Results of five years of INS-ITM partnership
During the past five years, several INS staff members followed scientific and technical trainings at post-graduate level and the governance and management of the institute were improved. Three Mozambican researchers worked on their doctoral research in the context of the BICMINS-project throughout 2017 (Building Institutional Capacity at the Mozambique INS) and two more have joined their ranks in 2018.
ITM’s role in the project is to provide its expertise in response to needs identified by INS. Researchers from Antwerp support their colleagues in Maputo, among others by teaching short courses and through exchange of expertise on specific topics like the functioning of the ethics committee and strengthening institutional research coordination.
Antibiotic resistance – research and surveillance priority
Since 2012, the Flemish government has supported the institutional cooperation between INS in Maputo and ITM in Antwerp.
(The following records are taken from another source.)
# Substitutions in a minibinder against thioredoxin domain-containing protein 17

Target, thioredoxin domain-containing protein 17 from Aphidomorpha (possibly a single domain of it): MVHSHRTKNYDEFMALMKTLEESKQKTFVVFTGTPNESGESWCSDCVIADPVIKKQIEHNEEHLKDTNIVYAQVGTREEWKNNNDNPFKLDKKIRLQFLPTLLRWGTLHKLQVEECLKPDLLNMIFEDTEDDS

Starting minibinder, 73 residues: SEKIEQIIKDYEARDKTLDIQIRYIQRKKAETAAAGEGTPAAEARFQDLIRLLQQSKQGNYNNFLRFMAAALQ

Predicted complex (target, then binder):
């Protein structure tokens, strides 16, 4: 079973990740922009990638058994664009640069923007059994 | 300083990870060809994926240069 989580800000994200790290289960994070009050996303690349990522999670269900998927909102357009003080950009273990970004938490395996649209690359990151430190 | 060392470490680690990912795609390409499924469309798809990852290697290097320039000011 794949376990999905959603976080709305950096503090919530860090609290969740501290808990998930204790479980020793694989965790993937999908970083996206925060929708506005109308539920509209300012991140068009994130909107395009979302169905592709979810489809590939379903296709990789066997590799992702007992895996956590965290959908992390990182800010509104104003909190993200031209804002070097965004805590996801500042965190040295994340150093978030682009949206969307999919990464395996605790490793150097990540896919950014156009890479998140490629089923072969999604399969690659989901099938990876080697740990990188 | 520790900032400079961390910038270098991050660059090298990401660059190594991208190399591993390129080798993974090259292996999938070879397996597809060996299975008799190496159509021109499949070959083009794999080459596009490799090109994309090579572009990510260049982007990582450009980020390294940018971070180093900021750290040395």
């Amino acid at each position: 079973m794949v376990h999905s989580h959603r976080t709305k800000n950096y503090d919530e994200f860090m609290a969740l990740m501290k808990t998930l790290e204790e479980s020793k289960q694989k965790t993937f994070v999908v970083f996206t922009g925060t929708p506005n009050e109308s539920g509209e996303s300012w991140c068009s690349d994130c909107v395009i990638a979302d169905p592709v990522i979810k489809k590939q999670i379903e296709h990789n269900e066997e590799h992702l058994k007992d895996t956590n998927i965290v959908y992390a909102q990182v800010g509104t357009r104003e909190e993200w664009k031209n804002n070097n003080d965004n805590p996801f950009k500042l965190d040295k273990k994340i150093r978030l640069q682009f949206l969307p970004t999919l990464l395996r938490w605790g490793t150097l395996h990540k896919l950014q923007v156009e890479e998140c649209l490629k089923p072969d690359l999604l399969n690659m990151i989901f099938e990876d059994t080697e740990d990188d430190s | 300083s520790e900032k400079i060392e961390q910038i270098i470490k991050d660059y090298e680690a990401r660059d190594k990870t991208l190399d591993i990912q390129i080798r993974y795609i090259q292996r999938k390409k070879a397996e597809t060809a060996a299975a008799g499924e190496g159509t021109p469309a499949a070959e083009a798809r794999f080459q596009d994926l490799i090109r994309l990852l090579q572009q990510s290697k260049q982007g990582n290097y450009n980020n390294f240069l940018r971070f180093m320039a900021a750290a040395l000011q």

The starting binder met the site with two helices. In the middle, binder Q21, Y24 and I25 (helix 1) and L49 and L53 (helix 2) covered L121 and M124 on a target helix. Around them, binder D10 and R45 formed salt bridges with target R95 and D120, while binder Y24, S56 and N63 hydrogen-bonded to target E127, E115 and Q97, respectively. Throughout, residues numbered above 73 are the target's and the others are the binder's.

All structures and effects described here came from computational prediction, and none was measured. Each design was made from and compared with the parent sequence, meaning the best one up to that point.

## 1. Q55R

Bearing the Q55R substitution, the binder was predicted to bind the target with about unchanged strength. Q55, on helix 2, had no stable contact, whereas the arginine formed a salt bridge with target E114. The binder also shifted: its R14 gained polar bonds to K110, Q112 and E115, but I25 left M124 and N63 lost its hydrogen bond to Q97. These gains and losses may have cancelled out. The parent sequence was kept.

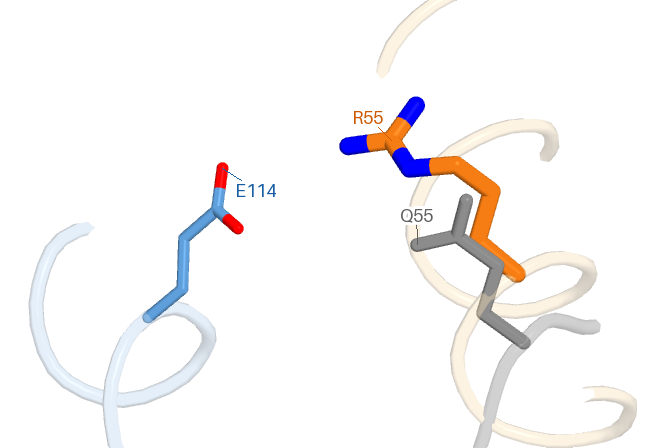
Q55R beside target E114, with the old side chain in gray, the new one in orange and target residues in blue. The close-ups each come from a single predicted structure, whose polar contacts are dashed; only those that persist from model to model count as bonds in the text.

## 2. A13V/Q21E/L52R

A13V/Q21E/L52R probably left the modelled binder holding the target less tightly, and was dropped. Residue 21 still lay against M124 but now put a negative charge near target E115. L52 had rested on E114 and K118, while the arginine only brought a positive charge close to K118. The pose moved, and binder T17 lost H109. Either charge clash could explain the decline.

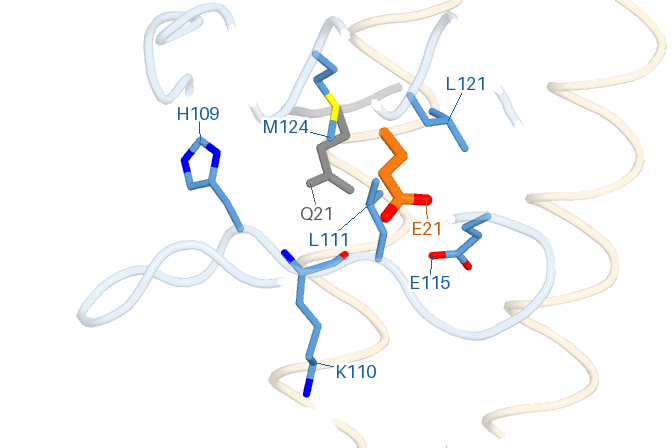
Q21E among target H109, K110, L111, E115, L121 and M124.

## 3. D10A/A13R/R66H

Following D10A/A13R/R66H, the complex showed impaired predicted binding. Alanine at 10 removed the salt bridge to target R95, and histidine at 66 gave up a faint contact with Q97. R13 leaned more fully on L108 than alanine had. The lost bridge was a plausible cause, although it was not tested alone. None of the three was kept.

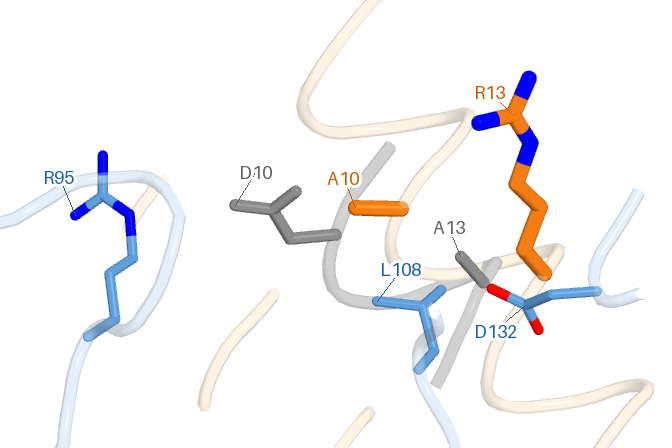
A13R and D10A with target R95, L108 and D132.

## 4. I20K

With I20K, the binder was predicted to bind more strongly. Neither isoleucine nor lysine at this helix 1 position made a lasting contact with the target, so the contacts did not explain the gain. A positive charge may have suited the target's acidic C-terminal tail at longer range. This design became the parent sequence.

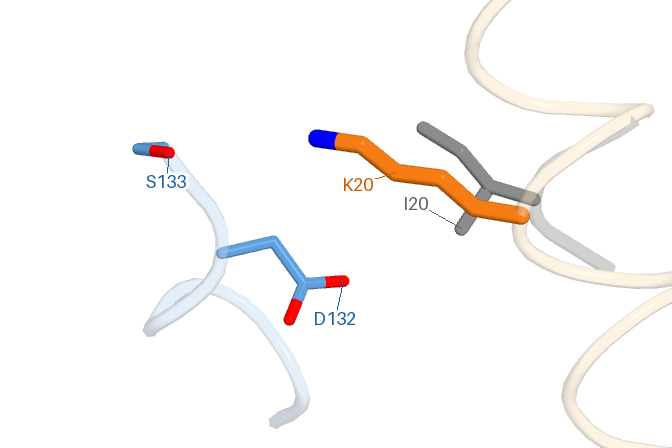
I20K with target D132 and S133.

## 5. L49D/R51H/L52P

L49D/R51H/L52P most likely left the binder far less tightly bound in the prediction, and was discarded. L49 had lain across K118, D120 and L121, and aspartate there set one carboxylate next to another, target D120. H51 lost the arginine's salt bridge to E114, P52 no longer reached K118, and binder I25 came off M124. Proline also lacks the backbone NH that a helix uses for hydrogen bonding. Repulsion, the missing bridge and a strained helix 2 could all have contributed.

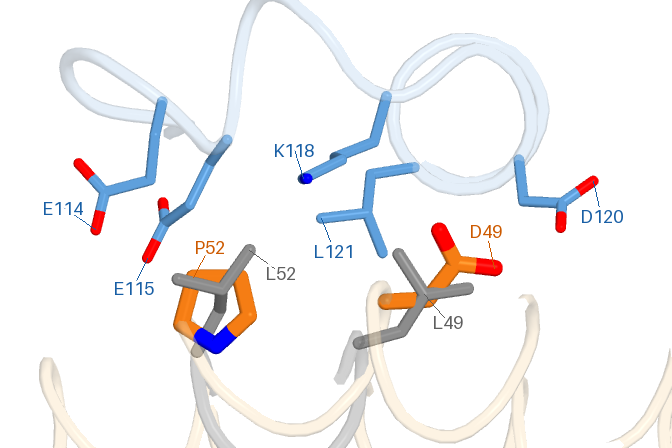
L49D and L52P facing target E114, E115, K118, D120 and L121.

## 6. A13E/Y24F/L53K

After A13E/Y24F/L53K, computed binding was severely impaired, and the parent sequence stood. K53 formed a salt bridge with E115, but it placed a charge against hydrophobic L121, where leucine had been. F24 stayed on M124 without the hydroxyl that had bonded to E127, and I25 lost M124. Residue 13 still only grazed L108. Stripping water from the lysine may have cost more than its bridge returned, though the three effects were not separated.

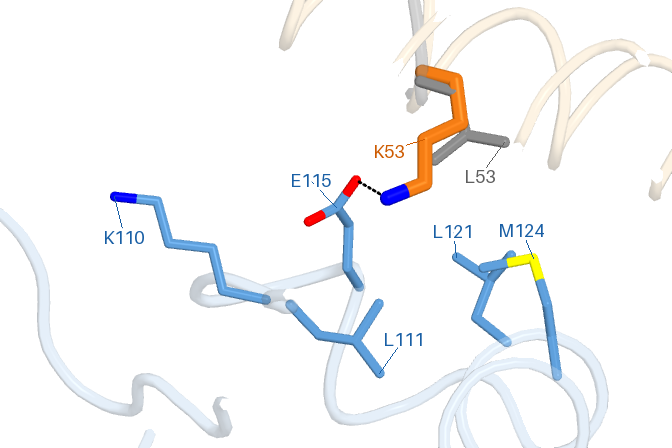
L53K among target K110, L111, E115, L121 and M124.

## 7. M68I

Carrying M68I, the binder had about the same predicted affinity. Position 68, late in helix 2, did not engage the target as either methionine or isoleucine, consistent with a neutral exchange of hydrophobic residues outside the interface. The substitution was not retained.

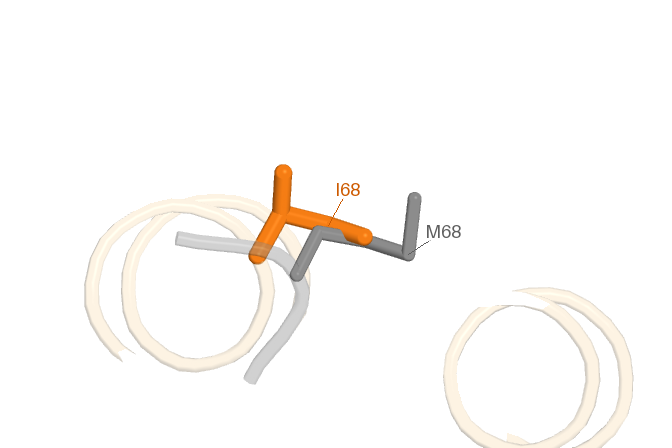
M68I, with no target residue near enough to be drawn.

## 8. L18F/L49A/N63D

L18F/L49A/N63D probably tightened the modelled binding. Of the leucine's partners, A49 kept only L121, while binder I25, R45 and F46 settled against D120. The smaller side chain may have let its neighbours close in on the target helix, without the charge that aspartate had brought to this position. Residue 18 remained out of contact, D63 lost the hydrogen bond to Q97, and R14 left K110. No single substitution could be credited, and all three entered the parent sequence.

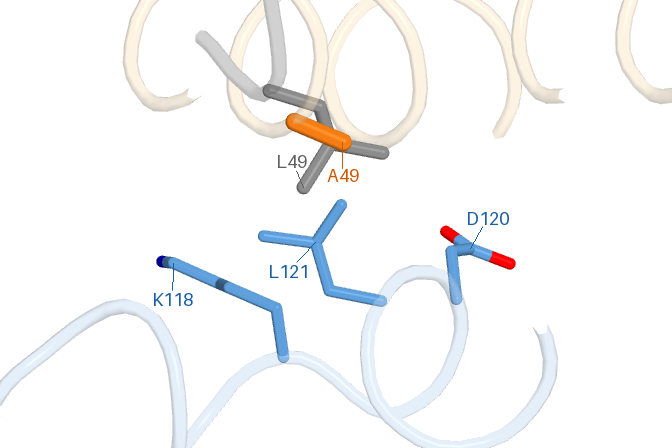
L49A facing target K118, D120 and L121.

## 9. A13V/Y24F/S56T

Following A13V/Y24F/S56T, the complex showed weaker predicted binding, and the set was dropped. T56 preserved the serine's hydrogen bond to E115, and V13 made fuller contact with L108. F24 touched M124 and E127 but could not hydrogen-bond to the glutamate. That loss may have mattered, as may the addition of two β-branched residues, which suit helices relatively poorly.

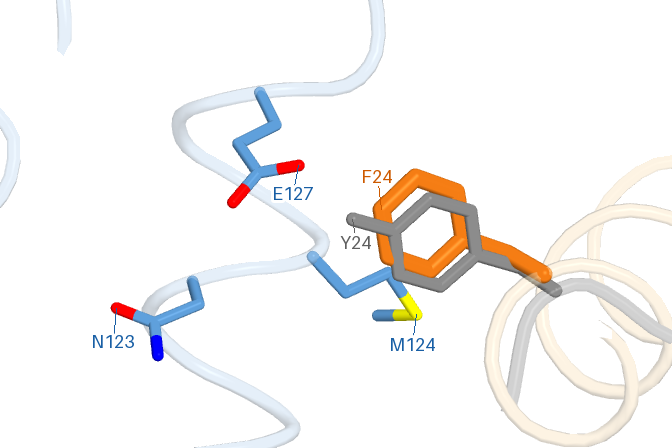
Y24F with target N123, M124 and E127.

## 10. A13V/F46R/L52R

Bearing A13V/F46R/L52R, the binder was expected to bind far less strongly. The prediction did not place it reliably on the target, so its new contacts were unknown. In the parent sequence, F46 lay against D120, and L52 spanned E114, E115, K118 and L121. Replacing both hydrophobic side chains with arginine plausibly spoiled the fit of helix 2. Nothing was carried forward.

Because of the progress the INS made since, it is now possible for them to put further emphasis on health priorities, and antibiotic resistance is at the top of the list. In Mozambique, bacterial infections are a major cause of illness and death. One of the causes of growing resistance is over-prescription of antibiotics. But doctors in the field do not always have effective laboratory support to determine the causes of disease. “Tackling antibiotic resistance begins with correct information, but a shortage of effective surveillance gets in the way of a proper response,” said professor Jan Jacobs of ITM. “With better data we can implement improved treatment guidelines and take preventive measures against hospital infections.”